Eliminating variants above a threshold in a statistically unlikely aliquot number; and

(c) Integrating the pooled results of step (b) to determine whether cancer DNA is present in the test sample.

2. The method of claim 1, wherein the statistically unlikely aliquot numbers are identified by:

measuring the amount of test sample DNA added to each aliquot;

calculating the score of cancer DNA in the test sample using sequencing data for all variants or subsets of variants; and

based on i.and ii., the probability of observing the number of aliquots containing sequence variations above the threshold is estimated.

3. The method of any one of the preceding claims, wherein the fraction of cancer DNA in the test sample of DNA is equal to or less than 0.01%.

4. The method of any one of the preceding claims, wherein step (a) comprises sequencing at least 10 target regions in at least 3 aliquots of the test sample.

5. The method of any one of the preceding claims, wherein the method comprises identifying a set of sequence variations present in the patient's cancer prior to step (a).

6. The method of any one of the preceding claims, wherein the cancer is hematological cancer and the test sample comprises cellular DNA isolated from cells from peripheral blood, lymph nodes, or bone marrow.

7. The method of any one of claims 1-5, wherein the cancer is a solid tumor and the test sample comprises cfDNA.

8. The method of any one of the preceding claims, wherein step (b) comprises:

v.

(i) Deriving an estimate of the number of molecules with sequence variations,

(ii) Calculating the probability of the presence of at least one molecule having said sequence variation,

(iii) Determining whether the frequency of sequence reads having sequence variations compared to the total number of sequence reads is above a threshold,

(iv) Calculating the likelihood ratio of (i); and/or

(v) Determining if any of (i), (ii) or (iv) is above a threshold.

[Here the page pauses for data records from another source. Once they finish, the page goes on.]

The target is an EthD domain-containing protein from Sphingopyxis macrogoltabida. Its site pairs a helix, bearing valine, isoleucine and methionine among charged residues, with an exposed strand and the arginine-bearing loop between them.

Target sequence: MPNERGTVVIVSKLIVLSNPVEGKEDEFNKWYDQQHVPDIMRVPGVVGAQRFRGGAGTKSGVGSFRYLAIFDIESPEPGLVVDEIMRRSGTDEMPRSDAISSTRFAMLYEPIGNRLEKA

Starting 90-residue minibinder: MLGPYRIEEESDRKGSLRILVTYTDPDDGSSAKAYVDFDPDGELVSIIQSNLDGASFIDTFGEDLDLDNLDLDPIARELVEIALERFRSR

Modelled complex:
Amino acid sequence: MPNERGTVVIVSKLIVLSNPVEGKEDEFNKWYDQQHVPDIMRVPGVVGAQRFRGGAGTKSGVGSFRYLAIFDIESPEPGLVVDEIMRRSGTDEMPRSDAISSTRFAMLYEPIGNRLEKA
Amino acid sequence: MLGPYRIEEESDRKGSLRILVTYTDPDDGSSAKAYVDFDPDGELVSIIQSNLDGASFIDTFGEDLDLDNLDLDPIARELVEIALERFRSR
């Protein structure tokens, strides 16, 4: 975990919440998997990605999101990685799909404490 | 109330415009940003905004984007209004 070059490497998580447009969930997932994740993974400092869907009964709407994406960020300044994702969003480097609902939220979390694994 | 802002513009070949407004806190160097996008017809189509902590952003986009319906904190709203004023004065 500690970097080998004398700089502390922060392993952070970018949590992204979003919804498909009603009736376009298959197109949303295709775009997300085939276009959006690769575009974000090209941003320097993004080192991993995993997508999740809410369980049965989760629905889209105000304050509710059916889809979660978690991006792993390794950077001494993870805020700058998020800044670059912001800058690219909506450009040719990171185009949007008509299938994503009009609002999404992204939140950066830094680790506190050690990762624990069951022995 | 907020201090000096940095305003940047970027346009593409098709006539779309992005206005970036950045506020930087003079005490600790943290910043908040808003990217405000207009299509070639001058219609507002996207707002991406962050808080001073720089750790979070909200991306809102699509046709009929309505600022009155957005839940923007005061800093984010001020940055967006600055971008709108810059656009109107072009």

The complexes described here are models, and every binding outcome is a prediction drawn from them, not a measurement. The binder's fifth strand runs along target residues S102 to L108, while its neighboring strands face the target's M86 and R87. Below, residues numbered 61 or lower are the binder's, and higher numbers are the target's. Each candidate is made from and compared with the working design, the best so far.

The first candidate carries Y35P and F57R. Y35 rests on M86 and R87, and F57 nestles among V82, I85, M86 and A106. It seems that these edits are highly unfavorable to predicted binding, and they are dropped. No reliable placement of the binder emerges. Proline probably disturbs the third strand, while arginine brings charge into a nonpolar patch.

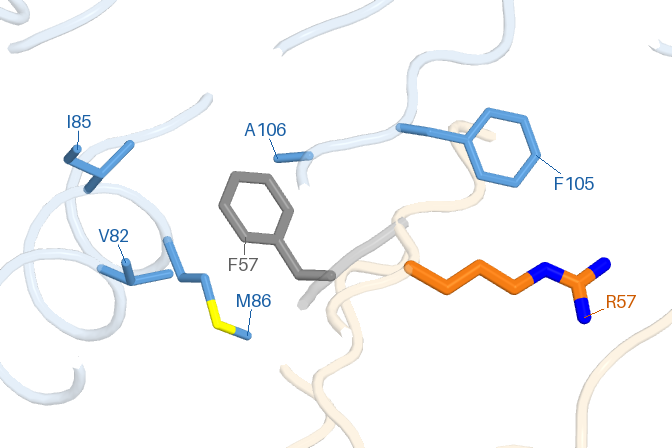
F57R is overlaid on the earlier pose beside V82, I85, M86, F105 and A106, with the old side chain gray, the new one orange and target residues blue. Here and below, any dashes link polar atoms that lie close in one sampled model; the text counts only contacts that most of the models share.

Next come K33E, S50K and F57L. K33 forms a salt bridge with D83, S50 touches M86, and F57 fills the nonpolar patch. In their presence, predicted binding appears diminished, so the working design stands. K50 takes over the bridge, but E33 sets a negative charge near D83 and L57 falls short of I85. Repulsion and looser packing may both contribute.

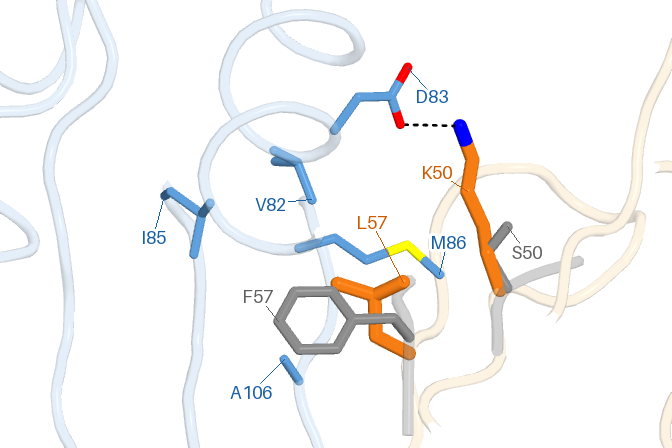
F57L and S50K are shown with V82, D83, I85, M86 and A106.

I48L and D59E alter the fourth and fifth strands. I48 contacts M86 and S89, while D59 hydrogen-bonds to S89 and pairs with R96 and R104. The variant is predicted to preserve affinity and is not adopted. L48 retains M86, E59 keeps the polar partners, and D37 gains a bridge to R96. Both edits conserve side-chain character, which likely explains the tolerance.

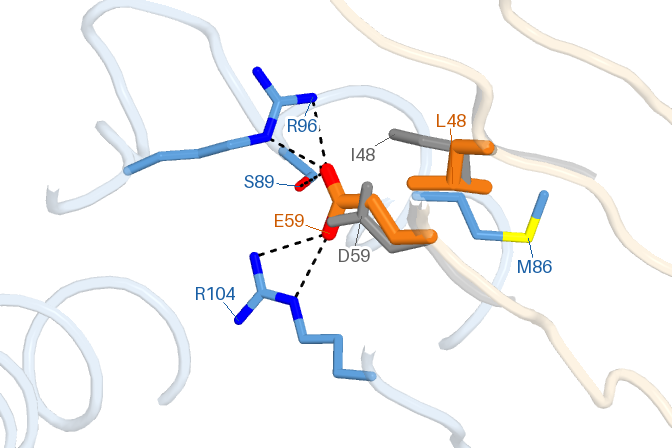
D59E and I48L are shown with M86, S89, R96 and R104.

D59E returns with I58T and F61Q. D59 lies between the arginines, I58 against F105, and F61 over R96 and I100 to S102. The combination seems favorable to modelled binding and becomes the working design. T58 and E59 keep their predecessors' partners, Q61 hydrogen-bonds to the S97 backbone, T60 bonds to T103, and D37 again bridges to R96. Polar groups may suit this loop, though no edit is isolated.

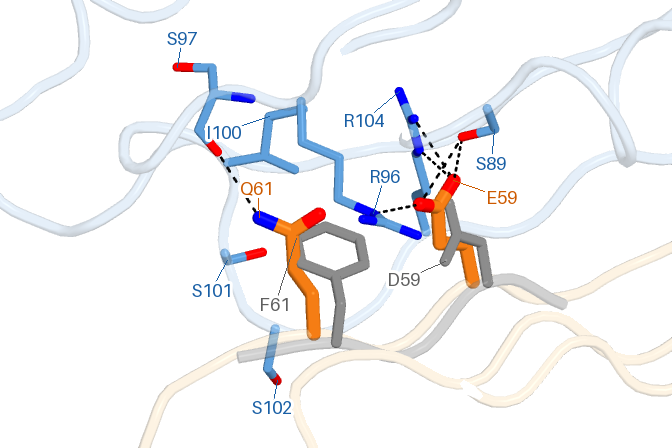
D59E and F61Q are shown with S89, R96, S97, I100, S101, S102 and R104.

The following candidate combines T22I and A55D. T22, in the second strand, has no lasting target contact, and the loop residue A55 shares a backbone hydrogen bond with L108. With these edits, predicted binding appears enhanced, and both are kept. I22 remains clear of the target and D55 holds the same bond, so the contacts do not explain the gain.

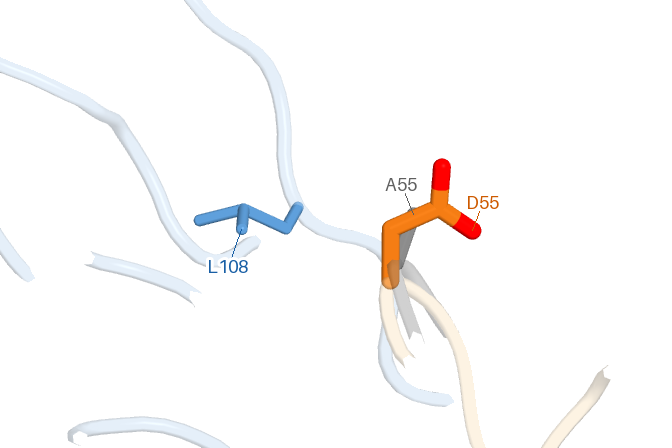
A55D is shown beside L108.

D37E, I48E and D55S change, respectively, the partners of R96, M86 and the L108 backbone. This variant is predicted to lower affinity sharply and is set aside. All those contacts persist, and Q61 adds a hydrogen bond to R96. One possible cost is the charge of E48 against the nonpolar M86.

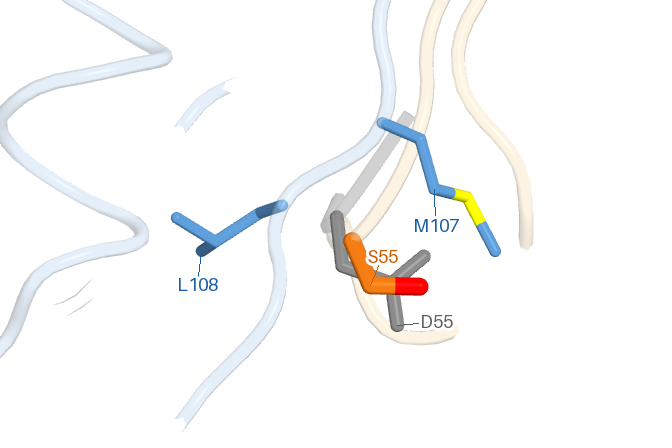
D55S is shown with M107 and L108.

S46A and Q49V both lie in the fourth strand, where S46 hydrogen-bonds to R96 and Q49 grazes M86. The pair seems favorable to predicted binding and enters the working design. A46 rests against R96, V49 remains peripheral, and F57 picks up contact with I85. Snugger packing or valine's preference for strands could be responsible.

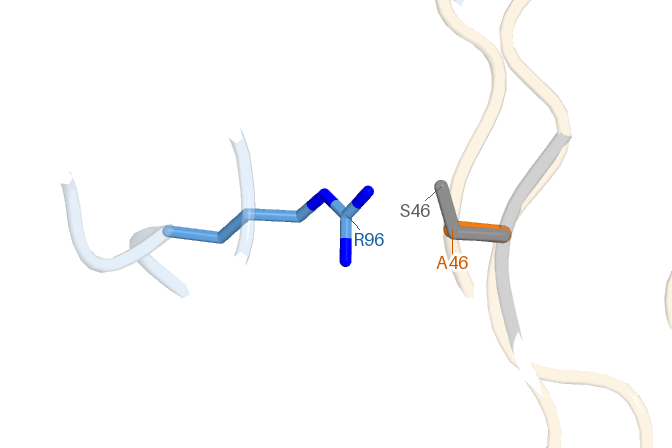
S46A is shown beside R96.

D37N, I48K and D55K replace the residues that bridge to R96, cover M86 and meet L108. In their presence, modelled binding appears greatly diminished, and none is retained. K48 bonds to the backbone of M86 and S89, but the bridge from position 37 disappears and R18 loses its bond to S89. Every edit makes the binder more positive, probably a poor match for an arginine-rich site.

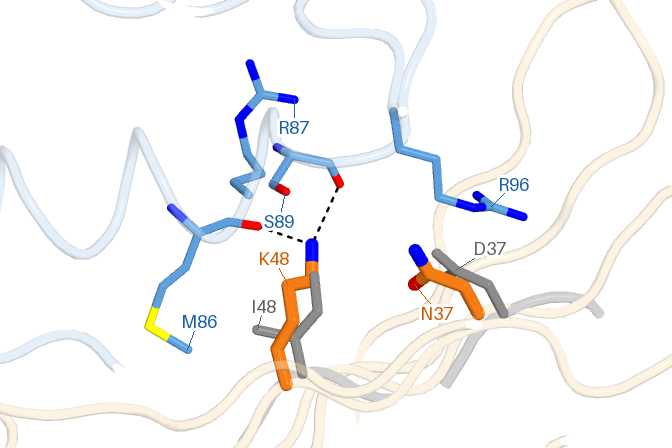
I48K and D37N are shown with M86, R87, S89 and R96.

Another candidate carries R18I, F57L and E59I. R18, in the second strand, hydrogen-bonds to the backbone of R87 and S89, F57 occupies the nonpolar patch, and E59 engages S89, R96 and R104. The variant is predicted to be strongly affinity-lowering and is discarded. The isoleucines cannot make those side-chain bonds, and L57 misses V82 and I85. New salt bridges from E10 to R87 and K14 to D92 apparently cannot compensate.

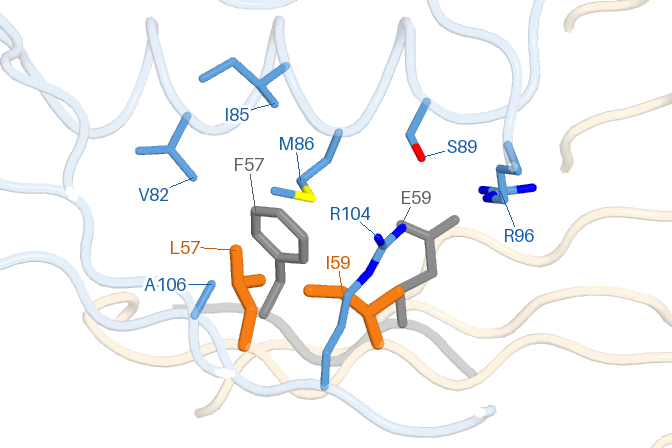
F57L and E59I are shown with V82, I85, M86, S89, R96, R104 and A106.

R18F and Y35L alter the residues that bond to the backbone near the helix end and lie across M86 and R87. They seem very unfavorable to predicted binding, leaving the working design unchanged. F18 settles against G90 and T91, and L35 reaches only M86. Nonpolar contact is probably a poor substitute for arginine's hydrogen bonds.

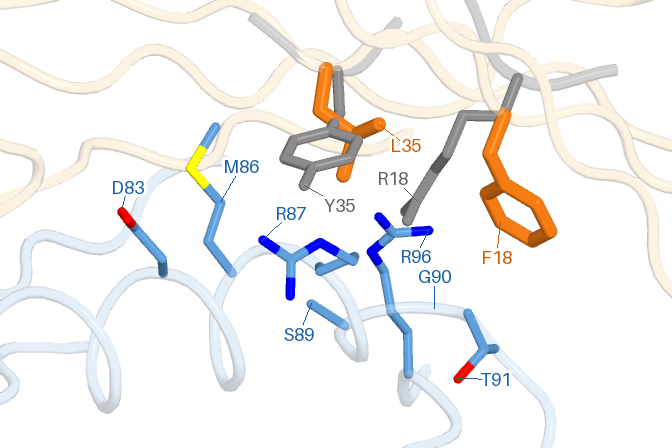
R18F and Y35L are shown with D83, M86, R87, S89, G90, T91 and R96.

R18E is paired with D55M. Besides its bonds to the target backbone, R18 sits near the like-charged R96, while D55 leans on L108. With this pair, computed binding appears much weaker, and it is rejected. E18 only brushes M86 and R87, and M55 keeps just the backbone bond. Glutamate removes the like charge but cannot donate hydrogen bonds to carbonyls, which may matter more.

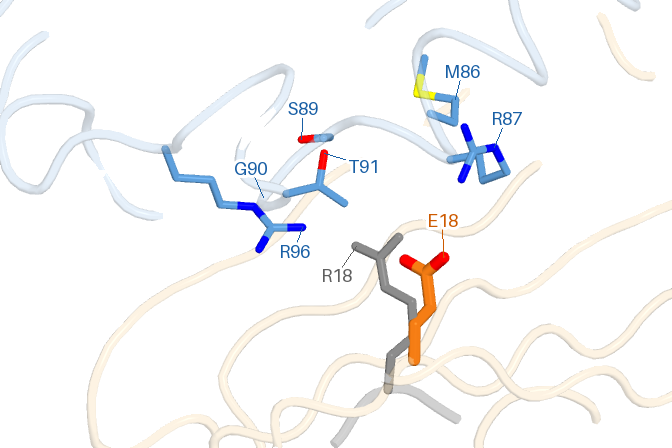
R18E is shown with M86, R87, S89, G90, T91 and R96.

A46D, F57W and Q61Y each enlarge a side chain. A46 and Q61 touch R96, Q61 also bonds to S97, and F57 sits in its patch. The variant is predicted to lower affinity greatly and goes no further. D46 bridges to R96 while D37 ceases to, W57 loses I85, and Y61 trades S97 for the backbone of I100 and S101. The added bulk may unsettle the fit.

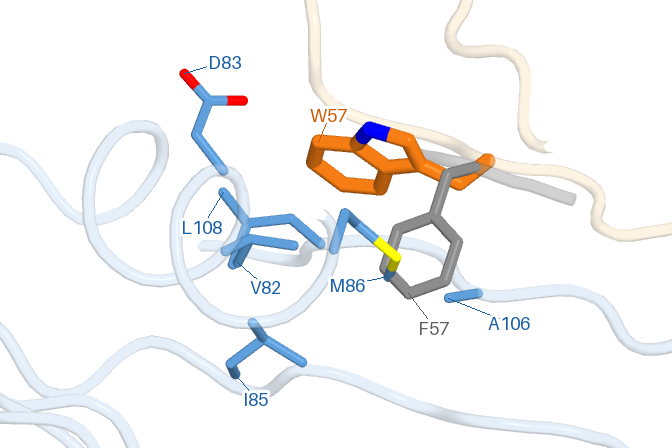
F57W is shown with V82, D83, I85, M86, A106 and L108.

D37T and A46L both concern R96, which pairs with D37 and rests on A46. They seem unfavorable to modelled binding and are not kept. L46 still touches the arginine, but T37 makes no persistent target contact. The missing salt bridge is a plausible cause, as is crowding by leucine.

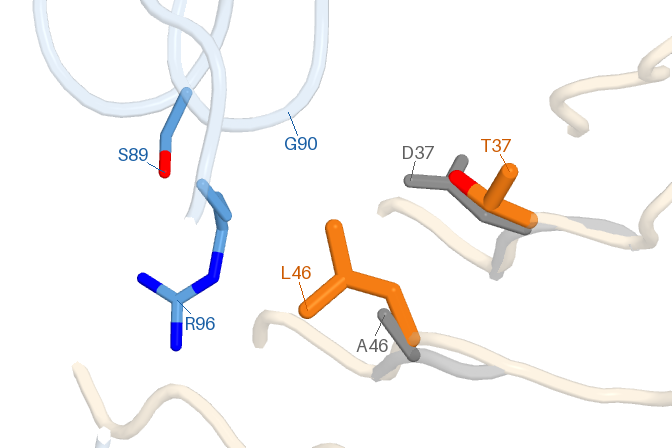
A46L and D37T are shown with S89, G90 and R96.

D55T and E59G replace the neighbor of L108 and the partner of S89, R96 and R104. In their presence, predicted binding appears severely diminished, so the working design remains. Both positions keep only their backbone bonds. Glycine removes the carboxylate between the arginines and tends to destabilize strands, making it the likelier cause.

9. The method of any one of the preceding claims, further comprising calculating a score or total amount of cancer DNA in the test sample based on the results of step (b).

10. The method of claim 8, wherein (b) (iv) is accomplished by calculating a likelihood ratio between the likelihoods of observing the results obtained in (b) (i) in the following samples:

(i) DNA if cancer exists

(ii) If no cancer DNA is present;

and

the individual likelihood ratios are combined into a cumulative likelihood ratio score for the test sample across all sequence variations and aliquots.

11. The method of any one of the preceding claims, further comprising identifying the patient as having cancer if the result of step (c) is equal to or above a threshold.

12. The method of any one of the preceding claims, further comprising administering therapy to the patient.

13. The method of any one of the preceding claims, wherein the patient has previously undergone a first therapy and based on the results of step (c), the method comprises administering to the patient a second therapy that is different from the first therapy.

14. The method of any one of the preceding claims, wherein the patient has or has had cancer, or has clonal growth that has not yet been cancer but has transforming potential.

15. The method of any one of the preceding claims, wherein the patient has or is undergoing treatment for the cancer.